> **What you are asked to do**
Search the listing below for the word "rests" and copy each line where it appears.

== == ==

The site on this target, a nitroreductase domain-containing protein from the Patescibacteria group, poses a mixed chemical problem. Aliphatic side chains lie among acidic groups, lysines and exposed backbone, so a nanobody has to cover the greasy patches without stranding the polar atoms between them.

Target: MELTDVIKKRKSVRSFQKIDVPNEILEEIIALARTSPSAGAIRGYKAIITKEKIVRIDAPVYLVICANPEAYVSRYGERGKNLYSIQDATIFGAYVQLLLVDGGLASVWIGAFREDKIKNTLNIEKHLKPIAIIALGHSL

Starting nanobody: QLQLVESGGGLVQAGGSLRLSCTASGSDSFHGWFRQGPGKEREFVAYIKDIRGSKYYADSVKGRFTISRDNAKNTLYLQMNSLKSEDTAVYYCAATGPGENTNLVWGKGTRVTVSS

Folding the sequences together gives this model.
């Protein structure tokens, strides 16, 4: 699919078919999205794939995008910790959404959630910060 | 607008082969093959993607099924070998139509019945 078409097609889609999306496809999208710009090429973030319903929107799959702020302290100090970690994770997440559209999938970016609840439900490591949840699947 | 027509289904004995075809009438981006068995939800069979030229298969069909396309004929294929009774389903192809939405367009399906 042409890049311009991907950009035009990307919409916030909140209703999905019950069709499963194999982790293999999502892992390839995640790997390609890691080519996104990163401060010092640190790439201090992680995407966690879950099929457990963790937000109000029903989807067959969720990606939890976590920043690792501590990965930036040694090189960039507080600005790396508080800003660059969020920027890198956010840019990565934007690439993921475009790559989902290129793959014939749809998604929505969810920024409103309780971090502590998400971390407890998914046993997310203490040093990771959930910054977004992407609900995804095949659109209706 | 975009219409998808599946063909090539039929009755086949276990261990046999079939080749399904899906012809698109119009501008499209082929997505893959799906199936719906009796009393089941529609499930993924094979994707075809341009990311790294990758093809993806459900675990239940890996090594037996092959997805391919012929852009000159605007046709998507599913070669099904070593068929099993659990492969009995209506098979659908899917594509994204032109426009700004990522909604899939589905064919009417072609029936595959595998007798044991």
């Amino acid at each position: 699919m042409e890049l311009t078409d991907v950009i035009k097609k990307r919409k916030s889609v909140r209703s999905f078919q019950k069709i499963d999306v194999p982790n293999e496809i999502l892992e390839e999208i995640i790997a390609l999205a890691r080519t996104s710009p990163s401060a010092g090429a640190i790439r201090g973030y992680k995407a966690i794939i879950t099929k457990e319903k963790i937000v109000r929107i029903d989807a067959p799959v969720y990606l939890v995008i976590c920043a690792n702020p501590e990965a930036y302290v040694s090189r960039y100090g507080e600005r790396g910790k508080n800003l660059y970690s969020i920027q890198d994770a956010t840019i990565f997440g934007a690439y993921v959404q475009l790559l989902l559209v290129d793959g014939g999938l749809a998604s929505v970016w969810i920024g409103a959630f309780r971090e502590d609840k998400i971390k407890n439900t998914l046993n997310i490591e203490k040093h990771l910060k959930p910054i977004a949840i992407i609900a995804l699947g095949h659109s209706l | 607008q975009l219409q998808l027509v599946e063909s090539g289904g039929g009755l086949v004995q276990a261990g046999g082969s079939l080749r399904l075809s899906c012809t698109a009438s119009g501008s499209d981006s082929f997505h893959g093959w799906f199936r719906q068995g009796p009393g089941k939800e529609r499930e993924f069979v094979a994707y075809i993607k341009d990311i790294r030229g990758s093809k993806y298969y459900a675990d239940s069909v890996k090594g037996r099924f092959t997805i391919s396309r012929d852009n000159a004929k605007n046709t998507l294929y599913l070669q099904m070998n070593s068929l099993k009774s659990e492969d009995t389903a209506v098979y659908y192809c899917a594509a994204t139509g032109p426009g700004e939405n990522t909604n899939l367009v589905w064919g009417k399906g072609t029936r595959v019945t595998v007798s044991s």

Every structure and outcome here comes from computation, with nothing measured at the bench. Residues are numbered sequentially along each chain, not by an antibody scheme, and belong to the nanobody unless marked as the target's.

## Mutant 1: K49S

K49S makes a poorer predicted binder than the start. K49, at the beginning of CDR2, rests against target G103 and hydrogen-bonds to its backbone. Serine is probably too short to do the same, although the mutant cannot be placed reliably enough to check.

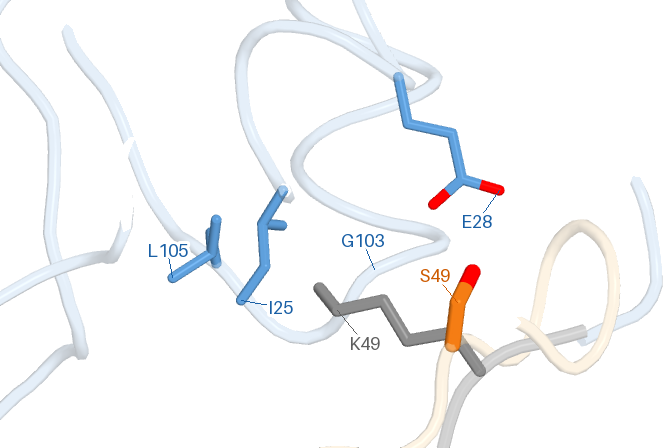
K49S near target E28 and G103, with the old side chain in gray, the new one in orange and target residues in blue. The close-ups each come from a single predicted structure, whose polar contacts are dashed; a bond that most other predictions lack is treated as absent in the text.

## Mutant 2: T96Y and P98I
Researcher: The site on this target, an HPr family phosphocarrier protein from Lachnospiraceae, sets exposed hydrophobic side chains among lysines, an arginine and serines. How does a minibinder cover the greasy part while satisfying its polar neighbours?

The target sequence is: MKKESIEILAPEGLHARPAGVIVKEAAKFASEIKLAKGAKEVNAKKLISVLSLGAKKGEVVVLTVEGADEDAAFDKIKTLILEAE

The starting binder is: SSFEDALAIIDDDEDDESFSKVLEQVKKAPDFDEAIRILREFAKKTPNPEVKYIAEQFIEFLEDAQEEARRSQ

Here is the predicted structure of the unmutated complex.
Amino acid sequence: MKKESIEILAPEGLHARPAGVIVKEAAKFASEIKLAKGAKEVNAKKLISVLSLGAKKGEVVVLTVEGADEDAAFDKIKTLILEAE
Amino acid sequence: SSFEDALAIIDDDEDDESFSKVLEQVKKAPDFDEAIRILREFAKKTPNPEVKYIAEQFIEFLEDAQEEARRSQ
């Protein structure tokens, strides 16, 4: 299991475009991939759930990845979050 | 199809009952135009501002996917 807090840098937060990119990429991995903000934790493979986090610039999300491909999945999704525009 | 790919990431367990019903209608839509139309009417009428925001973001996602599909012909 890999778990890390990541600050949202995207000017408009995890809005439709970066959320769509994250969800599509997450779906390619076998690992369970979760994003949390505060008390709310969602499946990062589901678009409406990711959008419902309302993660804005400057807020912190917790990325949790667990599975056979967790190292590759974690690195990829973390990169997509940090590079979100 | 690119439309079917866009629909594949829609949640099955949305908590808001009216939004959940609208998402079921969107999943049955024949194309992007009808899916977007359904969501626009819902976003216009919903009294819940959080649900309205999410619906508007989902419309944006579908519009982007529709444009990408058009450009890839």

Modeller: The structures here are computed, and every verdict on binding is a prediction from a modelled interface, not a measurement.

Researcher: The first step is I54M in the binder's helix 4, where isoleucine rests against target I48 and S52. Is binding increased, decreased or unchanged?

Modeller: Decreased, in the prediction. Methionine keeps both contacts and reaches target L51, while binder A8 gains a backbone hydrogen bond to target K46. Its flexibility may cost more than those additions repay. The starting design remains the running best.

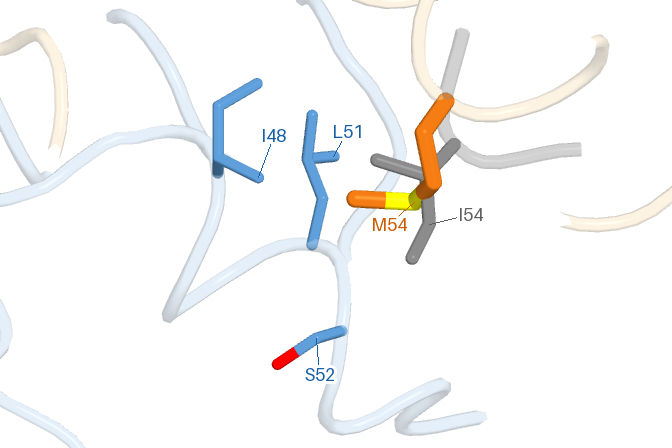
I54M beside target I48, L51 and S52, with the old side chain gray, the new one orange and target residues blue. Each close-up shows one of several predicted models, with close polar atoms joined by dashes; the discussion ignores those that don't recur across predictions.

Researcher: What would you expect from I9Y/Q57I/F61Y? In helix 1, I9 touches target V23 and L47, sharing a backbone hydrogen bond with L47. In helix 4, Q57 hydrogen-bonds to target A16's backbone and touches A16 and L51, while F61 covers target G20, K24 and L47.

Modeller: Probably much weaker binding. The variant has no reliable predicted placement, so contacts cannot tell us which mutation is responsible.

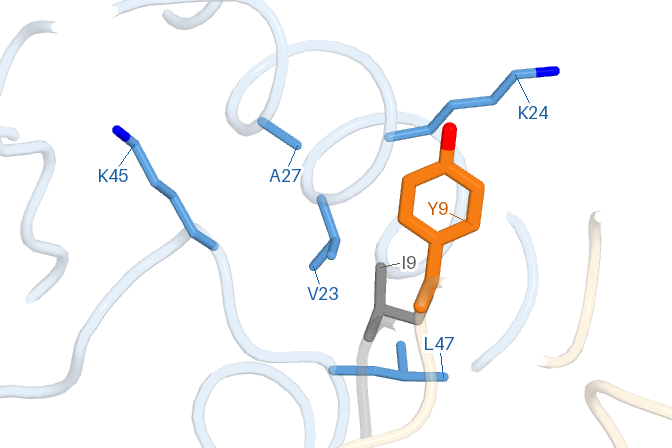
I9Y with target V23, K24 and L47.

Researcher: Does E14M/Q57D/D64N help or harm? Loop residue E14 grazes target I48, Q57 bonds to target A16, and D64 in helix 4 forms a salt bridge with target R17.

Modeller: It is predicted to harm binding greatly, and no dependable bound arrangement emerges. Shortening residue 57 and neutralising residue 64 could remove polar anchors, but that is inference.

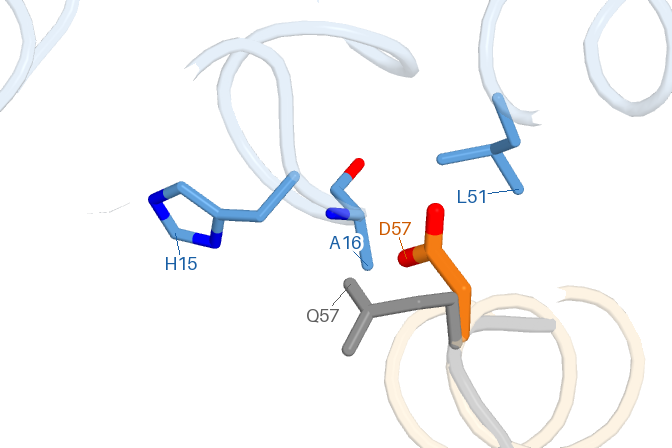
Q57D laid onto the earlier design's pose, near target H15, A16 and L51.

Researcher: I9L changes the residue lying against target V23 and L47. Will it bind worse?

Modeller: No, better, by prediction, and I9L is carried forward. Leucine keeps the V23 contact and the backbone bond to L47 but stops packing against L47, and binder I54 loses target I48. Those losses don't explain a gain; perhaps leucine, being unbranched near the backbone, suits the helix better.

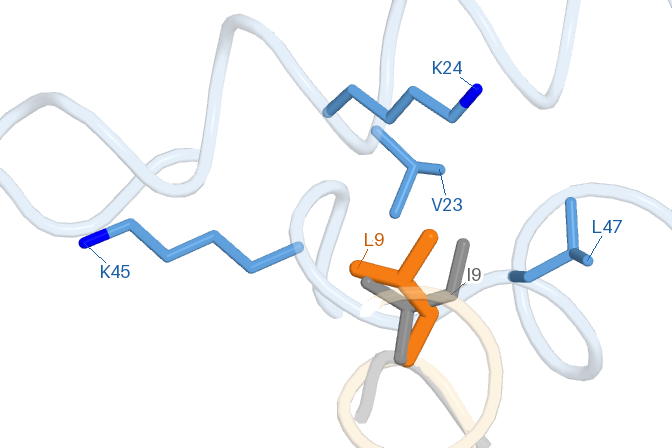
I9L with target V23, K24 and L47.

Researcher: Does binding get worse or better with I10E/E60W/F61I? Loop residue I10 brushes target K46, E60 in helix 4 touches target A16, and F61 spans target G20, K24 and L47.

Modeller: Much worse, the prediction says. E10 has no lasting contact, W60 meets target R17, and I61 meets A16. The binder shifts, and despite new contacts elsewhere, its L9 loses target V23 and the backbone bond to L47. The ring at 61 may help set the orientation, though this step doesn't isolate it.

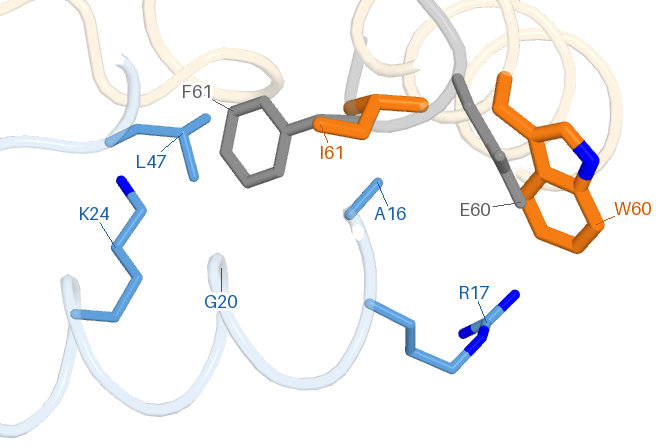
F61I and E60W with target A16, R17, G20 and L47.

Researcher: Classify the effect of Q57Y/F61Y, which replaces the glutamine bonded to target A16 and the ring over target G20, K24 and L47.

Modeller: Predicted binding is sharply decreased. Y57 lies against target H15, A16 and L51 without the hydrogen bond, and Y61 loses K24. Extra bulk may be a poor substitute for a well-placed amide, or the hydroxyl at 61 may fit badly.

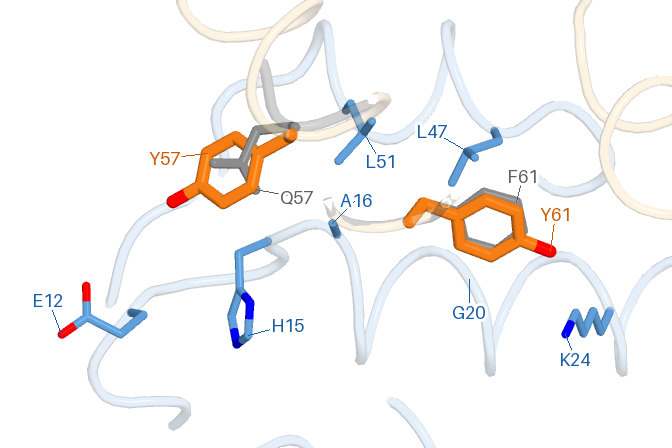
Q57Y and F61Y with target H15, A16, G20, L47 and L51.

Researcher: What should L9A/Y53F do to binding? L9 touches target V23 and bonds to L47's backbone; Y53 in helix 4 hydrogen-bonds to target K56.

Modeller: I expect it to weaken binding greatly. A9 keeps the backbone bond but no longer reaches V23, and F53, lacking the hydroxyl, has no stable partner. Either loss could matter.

== == ==

> **Answer to this exercise**
K49S makes a poorer predicted binder than the start. K49, at the beginning of CDR2, rests against target G103 and hydrogen-bonds to its backbone. Serine is probably too short to do the same, although the mutant cannot be placed reliably enough to check.
Researcher: The first step is I54M in the binder's helix 4, where isoleucine rests against target I48 and S52. Is binding increased, decreased or unchanged?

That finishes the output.